[Material supplied Boundary: Start]

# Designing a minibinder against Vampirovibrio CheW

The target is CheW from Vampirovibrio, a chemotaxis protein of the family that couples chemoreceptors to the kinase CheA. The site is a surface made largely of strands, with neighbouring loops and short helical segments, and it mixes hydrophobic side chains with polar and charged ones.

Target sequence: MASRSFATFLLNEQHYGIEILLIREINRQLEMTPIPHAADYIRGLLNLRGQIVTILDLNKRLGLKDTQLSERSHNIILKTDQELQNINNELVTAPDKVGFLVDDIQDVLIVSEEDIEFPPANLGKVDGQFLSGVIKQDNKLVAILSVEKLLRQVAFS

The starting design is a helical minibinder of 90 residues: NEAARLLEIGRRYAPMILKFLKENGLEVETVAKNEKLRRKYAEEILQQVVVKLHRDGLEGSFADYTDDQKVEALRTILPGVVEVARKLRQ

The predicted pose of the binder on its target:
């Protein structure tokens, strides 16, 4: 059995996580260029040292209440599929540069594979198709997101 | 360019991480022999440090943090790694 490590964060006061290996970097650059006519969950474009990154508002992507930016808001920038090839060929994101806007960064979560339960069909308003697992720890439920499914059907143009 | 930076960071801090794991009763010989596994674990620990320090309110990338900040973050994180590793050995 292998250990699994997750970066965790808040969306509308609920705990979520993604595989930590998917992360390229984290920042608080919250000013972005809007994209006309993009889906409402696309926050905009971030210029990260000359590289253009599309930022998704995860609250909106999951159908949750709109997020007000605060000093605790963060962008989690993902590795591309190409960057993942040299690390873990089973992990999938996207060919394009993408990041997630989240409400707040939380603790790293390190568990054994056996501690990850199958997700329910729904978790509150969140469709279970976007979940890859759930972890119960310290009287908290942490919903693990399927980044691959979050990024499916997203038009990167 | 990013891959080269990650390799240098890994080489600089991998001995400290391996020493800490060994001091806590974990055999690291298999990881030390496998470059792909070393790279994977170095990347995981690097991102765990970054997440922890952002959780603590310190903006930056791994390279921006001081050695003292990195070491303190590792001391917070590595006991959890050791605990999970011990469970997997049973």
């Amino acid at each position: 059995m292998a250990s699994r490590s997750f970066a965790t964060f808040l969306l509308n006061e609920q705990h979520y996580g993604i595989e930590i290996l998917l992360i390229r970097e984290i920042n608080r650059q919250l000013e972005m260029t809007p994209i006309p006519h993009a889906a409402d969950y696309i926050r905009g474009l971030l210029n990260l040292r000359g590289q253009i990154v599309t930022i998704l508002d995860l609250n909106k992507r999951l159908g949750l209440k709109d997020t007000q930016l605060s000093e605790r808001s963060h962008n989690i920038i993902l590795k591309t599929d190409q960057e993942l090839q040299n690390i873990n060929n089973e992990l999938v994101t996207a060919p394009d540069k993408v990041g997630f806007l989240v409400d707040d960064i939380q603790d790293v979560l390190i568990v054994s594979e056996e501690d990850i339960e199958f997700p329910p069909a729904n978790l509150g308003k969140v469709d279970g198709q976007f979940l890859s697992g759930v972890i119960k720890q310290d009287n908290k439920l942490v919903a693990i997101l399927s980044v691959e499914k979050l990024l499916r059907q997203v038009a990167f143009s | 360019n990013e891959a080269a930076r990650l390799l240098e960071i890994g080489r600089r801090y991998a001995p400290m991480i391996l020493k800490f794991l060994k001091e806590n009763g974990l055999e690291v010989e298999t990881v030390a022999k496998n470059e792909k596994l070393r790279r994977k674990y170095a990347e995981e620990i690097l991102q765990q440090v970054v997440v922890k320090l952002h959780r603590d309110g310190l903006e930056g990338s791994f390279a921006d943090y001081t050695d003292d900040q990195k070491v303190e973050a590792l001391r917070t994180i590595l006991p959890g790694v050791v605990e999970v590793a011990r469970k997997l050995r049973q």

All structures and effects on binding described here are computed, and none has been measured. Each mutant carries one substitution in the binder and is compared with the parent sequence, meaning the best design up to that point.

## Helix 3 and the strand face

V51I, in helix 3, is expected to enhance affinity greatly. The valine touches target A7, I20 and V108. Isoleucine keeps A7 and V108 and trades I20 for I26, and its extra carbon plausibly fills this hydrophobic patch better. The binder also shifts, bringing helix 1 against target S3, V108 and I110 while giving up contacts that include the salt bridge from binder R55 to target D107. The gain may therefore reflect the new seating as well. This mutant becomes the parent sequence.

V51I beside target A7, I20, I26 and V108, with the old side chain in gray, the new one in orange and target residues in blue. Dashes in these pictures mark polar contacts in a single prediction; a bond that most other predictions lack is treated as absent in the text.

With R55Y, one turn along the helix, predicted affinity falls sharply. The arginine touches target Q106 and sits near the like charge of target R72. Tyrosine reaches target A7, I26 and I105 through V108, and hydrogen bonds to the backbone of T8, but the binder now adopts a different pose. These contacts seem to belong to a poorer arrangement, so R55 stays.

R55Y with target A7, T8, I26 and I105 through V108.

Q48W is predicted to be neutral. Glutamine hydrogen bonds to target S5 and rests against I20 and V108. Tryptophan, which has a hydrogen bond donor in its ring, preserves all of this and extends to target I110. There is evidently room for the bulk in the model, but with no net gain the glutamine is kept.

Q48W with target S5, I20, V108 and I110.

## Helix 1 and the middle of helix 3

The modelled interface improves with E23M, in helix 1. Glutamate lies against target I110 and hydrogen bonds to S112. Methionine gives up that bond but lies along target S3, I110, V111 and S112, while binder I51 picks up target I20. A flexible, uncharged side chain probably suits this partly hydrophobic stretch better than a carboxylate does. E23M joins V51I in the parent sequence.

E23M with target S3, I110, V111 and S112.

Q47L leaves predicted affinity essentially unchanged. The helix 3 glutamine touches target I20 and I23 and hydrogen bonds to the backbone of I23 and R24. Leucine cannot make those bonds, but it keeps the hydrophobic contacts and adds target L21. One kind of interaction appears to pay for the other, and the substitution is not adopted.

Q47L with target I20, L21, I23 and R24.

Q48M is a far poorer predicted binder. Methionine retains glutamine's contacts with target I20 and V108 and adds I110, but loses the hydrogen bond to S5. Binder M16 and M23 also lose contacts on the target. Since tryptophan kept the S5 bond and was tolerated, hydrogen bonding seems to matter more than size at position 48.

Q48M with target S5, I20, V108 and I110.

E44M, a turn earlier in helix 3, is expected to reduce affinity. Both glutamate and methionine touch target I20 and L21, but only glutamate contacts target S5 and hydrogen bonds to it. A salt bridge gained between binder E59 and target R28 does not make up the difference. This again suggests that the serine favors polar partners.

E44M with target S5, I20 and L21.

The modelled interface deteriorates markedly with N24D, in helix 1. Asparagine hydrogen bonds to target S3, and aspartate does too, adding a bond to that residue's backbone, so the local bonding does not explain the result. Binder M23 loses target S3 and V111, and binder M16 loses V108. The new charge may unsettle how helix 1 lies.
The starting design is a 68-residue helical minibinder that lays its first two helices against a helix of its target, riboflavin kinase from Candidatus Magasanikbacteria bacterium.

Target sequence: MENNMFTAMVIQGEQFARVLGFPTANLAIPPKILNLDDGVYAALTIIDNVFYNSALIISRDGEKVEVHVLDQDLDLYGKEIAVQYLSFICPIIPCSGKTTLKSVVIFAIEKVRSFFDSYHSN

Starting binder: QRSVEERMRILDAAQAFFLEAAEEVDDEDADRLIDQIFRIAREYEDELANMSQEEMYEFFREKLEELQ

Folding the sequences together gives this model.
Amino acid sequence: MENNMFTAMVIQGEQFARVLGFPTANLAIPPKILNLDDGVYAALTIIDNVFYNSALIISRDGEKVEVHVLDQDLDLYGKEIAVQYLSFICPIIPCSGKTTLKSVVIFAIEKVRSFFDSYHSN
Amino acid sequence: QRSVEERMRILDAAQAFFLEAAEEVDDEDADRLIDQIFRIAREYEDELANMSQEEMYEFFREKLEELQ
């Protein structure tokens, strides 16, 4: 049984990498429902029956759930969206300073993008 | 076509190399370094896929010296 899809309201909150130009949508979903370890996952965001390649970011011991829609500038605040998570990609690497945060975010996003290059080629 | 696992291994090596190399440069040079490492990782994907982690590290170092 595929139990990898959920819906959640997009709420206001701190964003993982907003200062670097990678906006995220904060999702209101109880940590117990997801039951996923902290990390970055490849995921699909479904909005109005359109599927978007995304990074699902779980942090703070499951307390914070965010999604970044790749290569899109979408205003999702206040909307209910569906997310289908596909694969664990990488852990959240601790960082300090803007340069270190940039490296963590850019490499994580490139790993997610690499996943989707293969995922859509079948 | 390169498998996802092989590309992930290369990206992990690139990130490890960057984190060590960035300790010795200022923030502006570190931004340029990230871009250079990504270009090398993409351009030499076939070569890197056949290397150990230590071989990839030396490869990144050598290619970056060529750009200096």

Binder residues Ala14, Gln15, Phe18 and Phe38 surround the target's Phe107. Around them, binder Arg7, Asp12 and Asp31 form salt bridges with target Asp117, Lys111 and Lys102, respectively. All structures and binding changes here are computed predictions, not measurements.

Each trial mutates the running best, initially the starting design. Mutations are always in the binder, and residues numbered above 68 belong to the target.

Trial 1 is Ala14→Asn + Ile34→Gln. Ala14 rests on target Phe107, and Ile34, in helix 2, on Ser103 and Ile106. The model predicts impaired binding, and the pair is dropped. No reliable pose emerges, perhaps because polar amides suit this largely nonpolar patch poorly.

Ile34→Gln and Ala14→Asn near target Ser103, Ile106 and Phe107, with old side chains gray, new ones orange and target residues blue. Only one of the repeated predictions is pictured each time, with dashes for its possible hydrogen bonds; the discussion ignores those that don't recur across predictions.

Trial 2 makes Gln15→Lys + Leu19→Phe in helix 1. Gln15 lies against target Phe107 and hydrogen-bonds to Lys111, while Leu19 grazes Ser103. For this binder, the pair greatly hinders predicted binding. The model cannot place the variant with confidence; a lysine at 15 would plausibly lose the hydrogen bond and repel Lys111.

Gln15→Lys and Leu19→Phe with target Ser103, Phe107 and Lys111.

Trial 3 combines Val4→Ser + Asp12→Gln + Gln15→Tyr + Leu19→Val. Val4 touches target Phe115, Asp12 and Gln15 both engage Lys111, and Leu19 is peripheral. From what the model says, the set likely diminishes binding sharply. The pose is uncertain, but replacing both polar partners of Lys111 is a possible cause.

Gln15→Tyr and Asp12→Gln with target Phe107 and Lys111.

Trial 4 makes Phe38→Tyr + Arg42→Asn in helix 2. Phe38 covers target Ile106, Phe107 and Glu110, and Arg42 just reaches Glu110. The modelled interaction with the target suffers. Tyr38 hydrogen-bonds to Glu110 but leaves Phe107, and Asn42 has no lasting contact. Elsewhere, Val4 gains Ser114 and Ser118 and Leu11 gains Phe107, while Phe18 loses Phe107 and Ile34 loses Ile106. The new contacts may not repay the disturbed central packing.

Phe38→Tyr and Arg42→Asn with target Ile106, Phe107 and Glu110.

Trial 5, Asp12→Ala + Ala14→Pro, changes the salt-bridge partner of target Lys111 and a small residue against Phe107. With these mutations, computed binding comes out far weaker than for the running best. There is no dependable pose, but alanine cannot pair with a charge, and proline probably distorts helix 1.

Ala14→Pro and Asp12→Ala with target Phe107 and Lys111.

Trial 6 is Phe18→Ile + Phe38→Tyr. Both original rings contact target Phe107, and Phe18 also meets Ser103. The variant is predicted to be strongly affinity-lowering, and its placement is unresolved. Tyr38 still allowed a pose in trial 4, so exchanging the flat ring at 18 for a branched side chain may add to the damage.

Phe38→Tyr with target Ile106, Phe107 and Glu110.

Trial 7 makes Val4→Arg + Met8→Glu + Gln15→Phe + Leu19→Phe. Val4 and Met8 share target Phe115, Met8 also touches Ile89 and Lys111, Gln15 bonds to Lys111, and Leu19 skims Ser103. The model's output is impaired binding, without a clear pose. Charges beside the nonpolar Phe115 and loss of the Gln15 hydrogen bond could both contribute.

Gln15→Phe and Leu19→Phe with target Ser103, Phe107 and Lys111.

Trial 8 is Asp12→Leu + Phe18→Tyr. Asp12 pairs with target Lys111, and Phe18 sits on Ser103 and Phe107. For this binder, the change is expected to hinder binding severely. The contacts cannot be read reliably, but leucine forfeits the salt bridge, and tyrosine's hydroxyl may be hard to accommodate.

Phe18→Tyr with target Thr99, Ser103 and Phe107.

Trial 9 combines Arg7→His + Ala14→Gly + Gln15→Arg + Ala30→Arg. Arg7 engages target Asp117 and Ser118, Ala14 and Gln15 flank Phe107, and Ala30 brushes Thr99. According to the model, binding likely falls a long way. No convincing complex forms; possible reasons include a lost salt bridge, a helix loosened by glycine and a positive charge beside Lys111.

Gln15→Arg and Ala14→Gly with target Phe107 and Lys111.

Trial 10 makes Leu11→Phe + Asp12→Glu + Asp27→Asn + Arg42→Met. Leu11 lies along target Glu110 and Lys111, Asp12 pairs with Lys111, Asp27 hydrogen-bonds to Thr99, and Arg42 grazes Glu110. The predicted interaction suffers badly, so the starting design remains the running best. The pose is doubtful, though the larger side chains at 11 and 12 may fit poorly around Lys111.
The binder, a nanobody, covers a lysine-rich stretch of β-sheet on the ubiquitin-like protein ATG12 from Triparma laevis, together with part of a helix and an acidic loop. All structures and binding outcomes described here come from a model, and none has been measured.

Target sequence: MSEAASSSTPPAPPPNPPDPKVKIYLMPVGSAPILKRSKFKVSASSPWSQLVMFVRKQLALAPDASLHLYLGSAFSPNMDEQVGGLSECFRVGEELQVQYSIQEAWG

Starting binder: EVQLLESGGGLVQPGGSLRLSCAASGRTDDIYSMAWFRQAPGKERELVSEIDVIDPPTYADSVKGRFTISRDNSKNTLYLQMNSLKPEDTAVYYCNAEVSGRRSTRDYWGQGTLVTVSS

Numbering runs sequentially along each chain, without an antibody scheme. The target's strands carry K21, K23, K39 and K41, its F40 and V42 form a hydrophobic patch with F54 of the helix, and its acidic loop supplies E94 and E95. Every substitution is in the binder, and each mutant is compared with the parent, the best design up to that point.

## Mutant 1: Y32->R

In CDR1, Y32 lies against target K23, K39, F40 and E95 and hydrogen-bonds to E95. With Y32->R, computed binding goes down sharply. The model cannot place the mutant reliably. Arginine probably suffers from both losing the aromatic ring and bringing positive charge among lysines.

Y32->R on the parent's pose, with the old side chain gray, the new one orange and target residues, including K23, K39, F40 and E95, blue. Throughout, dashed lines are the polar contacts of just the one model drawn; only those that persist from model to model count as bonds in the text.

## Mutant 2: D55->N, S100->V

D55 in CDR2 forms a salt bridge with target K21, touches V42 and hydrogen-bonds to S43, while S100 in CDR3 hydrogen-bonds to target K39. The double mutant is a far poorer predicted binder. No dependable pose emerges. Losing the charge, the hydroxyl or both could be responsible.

[Material supplied Boundary: End]

In the entries above, find the line holding "The target is" and the line holding "The predicted pose", then retype exactly those two lines and every line between them, and nothing else.

The target is CheW from Vampirovibrio, a chemotaxis protein of the family that couples chemoreceptors to the kinase CheA. The site is a surface made largely of strands, with neighbouring loops and short helical segments, and it mixes hydrophobic side chains with polar and charged ones.

Target sequence: MASRSFATFLLNEQHYGIEILLIREINRQLEMTPIPHAADYIRGLLNLRGQIVTILDLNKRLGLKDTQLSERSHNIILKTDQELQNINNELVTAPDKVGFLVDDIQDVLIVSEEDIEFPPANLGKVDGQFLSGVIKQDNKLVAILSVEKLLRQVAFS

The starting design is a helical minibinder of 90 residues: NEAARLLEIGRRYAPMILKFLKENGLEVETVAKNEKLRRKYAEEILQQVVVKLHRDGLEGSFADYTDDQKVEALRTILPGVVEVARKLRQ

The predicted pose of the binder on its target:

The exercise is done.